(Blessing, 791 S., HC)
Tom Wolfe zählt nicht unbedingt zu den produktivsten Schriftstellern. Der preisgekrönte Sachbuchautor erzielte 1987 mit seinem Romandebüt „Fegefeuer der Eitelkeiten“ gleich einen von Brian de Palma verfilmten Hit. Nun liegt mit „Ich bin Charlotte Simmons“ erst sein dritter Roman vor. Der aber hat es in sich. Auf fast 800 Seiten gewährt er tiefe Einblicke in das rege, absolut nicht standesgemäße Treiben auf einer amerikanischen Elite-Uni.
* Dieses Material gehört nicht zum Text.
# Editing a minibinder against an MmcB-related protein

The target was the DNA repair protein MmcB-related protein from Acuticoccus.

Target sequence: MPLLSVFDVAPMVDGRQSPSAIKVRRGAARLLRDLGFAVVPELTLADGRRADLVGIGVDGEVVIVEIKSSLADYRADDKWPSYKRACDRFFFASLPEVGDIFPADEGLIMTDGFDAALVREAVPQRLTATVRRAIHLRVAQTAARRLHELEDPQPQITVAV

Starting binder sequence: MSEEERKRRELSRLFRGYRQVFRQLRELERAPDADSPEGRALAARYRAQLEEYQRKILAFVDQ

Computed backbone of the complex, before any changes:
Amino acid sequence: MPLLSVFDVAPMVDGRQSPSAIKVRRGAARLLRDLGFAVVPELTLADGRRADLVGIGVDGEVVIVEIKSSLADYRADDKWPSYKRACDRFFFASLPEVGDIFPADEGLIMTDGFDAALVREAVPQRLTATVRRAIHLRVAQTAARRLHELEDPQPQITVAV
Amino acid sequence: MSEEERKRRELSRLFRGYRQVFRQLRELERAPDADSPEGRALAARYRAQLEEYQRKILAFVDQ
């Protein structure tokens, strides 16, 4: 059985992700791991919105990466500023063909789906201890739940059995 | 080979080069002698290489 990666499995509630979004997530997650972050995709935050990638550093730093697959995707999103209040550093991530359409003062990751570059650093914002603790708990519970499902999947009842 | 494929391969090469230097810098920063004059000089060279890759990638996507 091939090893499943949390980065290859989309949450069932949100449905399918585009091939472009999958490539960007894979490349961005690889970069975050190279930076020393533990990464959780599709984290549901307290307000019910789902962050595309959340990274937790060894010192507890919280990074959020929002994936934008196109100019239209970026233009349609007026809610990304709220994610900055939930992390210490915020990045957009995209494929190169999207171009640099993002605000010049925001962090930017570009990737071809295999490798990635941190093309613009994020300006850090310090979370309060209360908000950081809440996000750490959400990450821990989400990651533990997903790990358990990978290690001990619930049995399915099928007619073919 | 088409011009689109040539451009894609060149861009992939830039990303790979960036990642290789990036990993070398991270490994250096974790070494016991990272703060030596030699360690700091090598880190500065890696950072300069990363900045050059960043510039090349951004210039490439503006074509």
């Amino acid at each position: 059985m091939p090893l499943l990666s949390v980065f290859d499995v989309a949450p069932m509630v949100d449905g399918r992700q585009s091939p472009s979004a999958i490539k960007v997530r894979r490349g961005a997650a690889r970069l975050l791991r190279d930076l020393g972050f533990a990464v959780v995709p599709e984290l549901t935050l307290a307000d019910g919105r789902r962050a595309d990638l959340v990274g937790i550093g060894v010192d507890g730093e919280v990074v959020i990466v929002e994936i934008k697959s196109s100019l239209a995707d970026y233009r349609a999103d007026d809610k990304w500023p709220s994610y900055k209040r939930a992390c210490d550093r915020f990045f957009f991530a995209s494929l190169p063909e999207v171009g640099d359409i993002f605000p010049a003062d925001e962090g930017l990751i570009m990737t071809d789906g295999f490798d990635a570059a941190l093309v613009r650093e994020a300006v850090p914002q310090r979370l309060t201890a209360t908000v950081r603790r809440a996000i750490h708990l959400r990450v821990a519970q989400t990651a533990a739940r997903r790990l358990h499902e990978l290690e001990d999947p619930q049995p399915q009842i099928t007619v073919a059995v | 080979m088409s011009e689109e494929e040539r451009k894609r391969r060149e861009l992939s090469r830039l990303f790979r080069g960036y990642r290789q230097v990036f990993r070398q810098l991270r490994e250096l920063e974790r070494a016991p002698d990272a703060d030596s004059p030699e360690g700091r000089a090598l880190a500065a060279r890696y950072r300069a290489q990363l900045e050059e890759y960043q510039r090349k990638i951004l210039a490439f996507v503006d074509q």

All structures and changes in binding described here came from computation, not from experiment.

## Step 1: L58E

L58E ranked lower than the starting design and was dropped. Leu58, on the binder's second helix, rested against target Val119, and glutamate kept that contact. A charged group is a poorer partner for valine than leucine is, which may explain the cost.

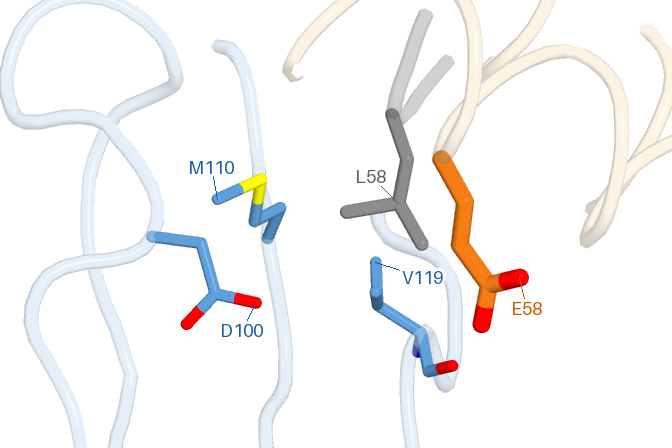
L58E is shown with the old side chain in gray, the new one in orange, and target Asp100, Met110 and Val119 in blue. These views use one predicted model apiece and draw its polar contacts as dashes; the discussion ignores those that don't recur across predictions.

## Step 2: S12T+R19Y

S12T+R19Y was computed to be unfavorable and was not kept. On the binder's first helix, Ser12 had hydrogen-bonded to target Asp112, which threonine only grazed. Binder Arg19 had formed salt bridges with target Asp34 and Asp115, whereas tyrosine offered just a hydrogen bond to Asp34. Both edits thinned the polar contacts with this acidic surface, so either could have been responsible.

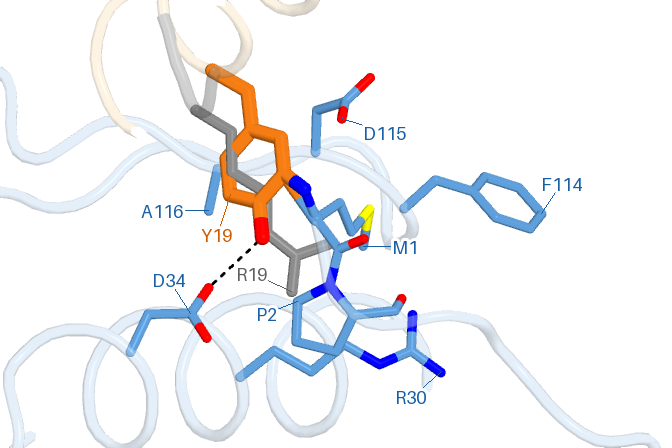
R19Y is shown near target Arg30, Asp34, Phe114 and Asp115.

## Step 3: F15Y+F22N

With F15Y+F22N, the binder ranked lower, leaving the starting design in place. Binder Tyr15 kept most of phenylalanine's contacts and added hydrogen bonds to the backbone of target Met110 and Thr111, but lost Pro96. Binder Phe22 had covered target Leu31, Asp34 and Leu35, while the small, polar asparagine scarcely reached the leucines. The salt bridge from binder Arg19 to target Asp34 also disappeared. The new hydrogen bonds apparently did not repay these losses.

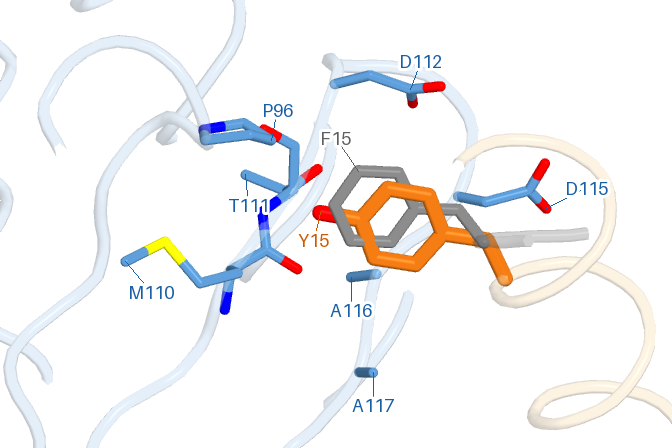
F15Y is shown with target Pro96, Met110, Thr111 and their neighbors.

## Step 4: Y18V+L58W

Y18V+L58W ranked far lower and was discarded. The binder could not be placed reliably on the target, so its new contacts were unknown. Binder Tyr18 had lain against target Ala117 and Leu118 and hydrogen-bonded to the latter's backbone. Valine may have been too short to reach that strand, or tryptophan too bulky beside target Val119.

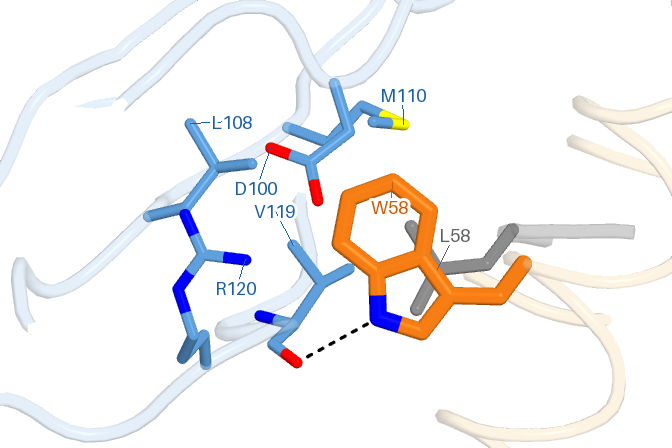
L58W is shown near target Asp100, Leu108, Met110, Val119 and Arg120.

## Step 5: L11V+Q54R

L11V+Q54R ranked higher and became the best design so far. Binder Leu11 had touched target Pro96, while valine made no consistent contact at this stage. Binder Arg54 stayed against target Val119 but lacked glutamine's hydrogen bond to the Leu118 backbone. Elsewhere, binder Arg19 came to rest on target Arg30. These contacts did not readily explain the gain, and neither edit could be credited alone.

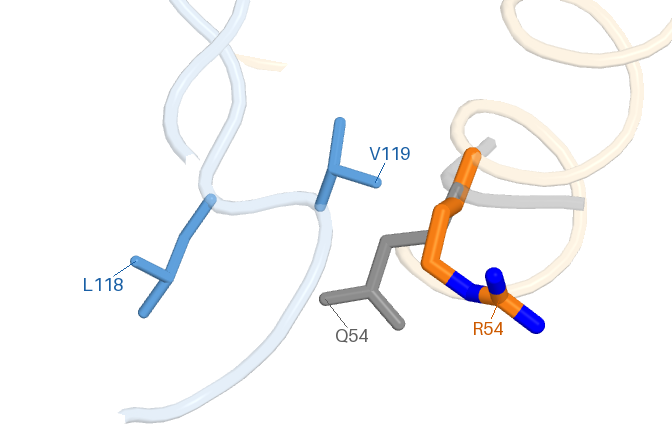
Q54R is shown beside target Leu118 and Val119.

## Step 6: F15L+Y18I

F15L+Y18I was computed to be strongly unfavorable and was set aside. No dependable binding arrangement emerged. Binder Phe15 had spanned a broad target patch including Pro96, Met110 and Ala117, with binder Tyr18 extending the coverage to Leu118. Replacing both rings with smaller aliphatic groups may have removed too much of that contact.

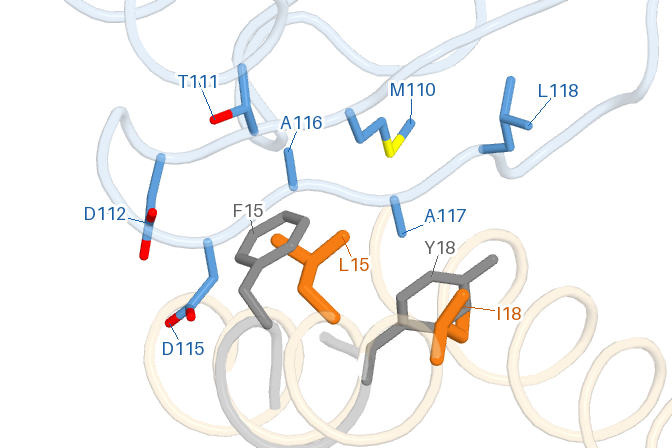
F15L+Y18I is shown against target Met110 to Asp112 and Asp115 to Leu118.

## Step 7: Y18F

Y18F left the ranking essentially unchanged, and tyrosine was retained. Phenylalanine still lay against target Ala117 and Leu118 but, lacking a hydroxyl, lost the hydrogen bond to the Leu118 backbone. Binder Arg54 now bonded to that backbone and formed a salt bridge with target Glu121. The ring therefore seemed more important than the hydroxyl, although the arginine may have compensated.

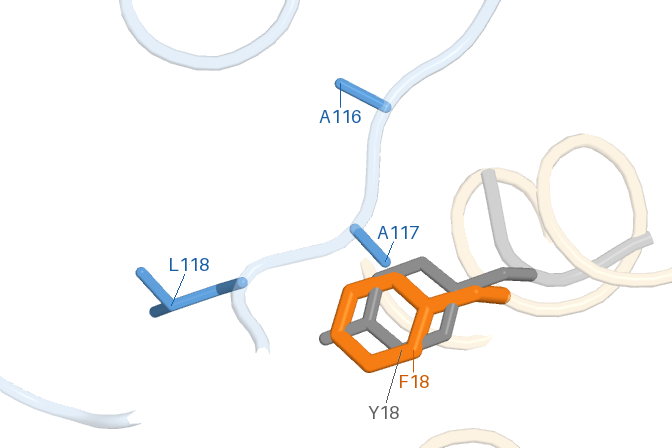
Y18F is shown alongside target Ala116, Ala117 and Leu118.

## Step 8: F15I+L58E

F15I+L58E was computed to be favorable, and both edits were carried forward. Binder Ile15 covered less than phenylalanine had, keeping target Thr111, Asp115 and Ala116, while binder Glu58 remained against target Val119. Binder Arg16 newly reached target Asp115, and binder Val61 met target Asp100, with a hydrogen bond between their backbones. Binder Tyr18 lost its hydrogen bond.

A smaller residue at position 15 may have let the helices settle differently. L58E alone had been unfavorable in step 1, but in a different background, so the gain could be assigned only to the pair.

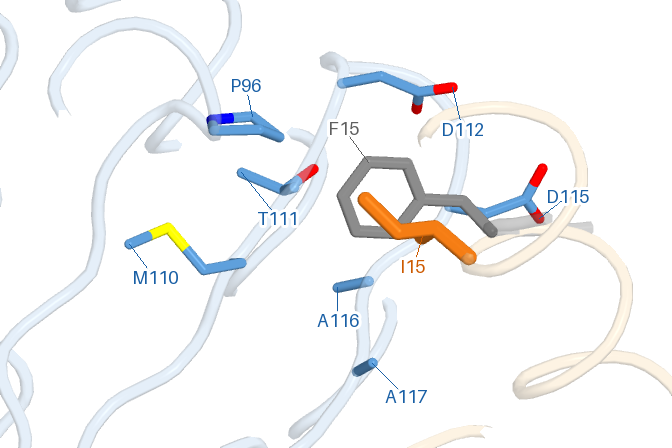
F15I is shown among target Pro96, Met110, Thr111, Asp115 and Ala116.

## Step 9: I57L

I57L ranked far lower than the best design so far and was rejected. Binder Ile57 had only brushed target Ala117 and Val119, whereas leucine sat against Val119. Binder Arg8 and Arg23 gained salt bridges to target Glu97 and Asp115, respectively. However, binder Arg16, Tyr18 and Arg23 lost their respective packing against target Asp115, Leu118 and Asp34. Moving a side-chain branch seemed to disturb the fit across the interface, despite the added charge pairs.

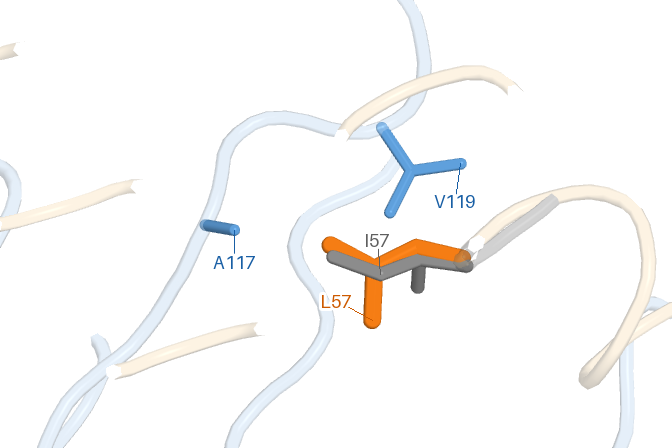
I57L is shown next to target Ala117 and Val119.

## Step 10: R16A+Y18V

Die junge, überaus strebsame Charlotte Sometimes ist die erste aus dem 900-Seelen-Kaff Sparta in North Carolina, die ein Stipendium für die traditionsreiche Dupont University in Pennsylvania erhält. Doch schon beim Einzug in die Freshmen-Unterkunft wird Charlotte etwas mulmig zumute. Ihre Zimmergenossin Beverly spielt fraglos in einer ganz anderen Liga. Schon früh schleppt sie Jungen ab und schickt Charlotte ins „Sexil“. Dabei wurde ihr von der Resident Assistant Ashley doch gesagt, dass diese Art von „Heimzest“ allgemein ziemlich verpönt sei. Auch das strikte Alkoholverbot wird bei jeder Gelegenheit mühelos umgangen. Während sich die unbedarfte Charlotte in den Waschräumen der gemischten Unterkunft nur noch ekelt, fühlt sie sich bald ziemlich allein und wird so doch empfänglicher für die Annäherungsversuche drei ganz unterschiedlicher Männer. Da ist auf der einen Seite der fast schon berühmte Basketballstar Jojo, der es als einziger Weißer in die Startmannschaft des Teams geschafft hat, seine Aufsätze aber von seinem Tutoren Adam schreiben lassen muss, weil er einfach nichts in der Birne hat. Adam wiederum nähert sich Charlotte als einer der wenigen, wie er glaubt, Intellektuellen auf dem Campus, während Hoyt der allgemeine Mädchenschwarm ist, der schon darum wettet, die Frauen in sieben Minuten rumzukriegen … Tom Wolfe beschreibt seine Charaktere sehr präzise, ebenso das soziale Umfeld und die Gepflogenheiten von Sex, Drugs und Rap. Das ist höchst amüsant zu lesen und kann durchaus als treffendes Portrait der amerikanischen Jugendkultur gelten.